Anglian Bus, formed in 1981, was a bus service that ran services in Lowestoft until November 2017 when the company merged with KonectBus.

The service provided the 601 route in the town, which later changed to the 61, then 7 and back to 61. At first it ran between the Lowestoft Bus Station and Market Gates in Great Yarmouth. The route then expanded to include Kessingland and Southwold. A new route that shadowed the 61, called the 61A, was formed that took passengers straight to Pleasurewood Hills and into the park. This route was discontinued not long after it was formed. 61 merged with 7, the service taking passengers from Great Yarmouth to Norwich, to provide one long route from Southwold to Norwich via Lowestoft and Yarmouth. A year or so later, the two routes separated again.
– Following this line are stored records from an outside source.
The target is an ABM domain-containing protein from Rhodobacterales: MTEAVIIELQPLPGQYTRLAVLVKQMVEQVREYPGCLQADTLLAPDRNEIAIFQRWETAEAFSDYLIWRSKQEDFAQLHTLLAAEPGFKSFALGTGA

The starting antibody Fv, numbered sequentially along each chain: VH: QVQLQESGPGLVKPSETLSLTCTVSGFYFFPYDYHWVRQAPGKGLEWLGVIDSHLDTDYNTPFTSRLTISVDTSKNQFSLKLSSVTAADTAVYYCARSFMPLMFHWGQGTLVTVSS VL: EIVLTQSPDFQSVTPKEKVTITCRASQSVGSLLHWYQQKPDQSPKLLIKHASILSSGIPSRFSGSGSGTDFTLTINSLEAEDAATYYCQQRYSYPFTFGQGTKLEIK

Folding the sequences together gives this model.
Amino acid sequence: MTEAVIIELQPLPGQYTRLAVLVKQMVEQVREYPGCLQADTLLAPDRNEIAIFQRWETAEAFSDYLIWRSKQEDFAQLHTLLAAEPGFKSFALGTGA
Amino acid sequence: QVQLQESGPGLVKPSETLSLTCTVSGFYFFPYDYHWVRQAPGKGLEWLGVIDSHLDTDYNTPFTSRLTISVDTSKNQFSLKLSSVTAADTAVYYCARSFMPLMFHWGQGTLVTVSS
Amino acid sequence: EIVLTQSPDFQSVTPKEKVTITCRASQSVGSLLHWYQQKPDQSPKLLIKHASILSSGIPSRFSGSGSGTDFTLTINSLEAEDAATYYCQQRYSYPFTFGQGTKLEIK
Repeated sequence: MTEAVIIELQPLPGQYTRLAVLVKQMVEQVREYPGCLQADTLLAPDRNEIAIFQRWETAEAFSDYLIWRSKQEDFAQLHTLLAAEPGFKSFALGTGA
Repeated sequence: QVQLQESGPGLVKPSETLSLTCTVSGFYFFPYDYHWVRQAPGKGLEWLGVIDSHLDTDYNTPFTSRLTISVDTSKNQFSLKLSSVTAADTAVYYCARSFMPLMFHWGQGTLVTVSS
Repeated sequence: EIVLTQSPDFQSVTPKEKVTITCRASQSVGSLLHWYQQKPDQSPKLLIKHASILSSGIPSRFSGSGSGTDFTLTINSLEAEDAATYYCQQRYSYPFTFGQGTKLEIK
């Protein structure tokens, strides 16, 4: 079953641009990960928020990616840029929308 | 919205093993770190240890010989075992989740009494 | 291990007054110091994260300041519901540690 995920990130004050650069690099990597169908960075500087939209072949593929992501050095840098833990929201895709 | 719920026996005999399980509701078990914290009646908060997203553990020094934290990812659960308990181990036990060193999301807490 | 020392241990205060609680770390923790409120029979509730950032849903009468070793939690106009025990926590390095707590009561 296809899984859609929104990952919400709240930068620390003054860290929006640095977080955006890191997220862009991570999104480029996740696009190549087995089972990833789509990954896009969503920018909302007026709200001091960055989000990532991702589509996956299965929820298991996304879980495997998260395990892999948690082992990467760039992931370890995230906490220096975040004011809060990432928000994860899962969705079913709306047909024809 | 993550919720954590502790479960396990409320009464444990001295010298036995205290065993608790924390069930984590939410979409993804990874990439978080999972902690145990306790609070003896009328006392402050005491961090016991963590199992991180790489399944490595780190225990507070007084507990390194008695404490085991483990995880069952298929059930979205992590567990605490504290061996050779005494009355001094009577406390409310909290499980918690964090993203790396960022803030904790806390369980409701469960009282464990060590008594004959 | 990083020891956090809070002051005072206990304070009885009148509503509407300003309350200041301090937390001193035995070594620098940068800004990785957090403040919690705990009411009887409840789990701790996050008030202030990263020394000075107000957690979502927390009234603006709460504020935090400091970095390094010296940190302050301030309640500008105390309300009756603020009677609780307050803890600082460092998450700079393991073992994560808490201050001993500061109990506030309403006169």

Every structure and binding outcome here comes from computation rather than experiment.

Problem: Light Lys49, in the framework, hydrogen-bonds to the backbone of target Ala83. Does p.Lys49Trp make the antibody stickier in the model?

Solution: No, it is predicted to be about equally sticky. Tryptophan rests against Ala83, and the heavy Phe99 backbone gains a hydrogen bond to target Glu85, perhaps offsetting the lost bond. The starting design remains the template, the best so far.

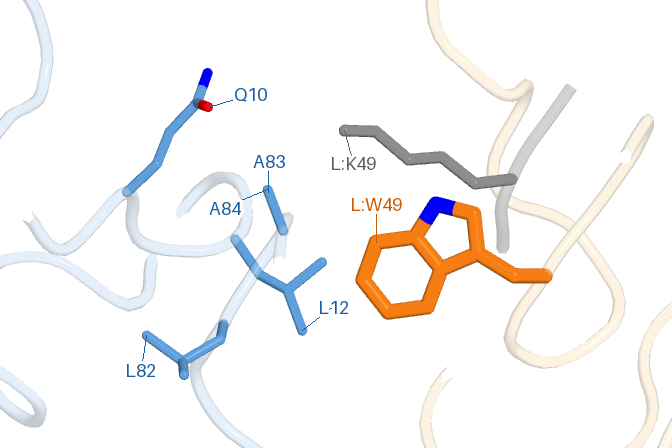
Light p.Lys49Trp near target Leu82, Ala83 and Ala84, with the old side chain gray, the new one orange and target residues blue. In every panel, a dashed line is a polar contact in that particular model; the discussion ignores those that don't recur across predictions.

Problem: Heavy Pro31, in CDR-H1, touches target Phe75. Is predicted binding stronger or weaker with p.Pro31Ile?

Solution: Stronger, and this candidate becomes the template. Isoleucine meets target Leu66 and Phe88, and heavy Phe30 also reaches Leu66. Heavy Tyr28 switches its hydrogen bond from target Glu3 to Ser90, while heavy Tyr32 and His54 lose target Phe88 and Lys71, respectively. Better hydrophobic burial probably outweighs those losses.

==First Eastern Counties==
First Eastern Counties is a division of FirstGroup that run a number of local services on top of routes taking passengers out of the town. The X1 route, which is part of the major Excel franchise, runs between Lowestoft and Norwich via Great Yarmouth and Acle as well as three feeder routes for the Excel: X2, X21 and X22, which run on a more direct route to Norwich and includes rural towns and villages such as Barnby and Loddon. Coastal Clippers, 1A, 1 and 99, also depart from the bus station.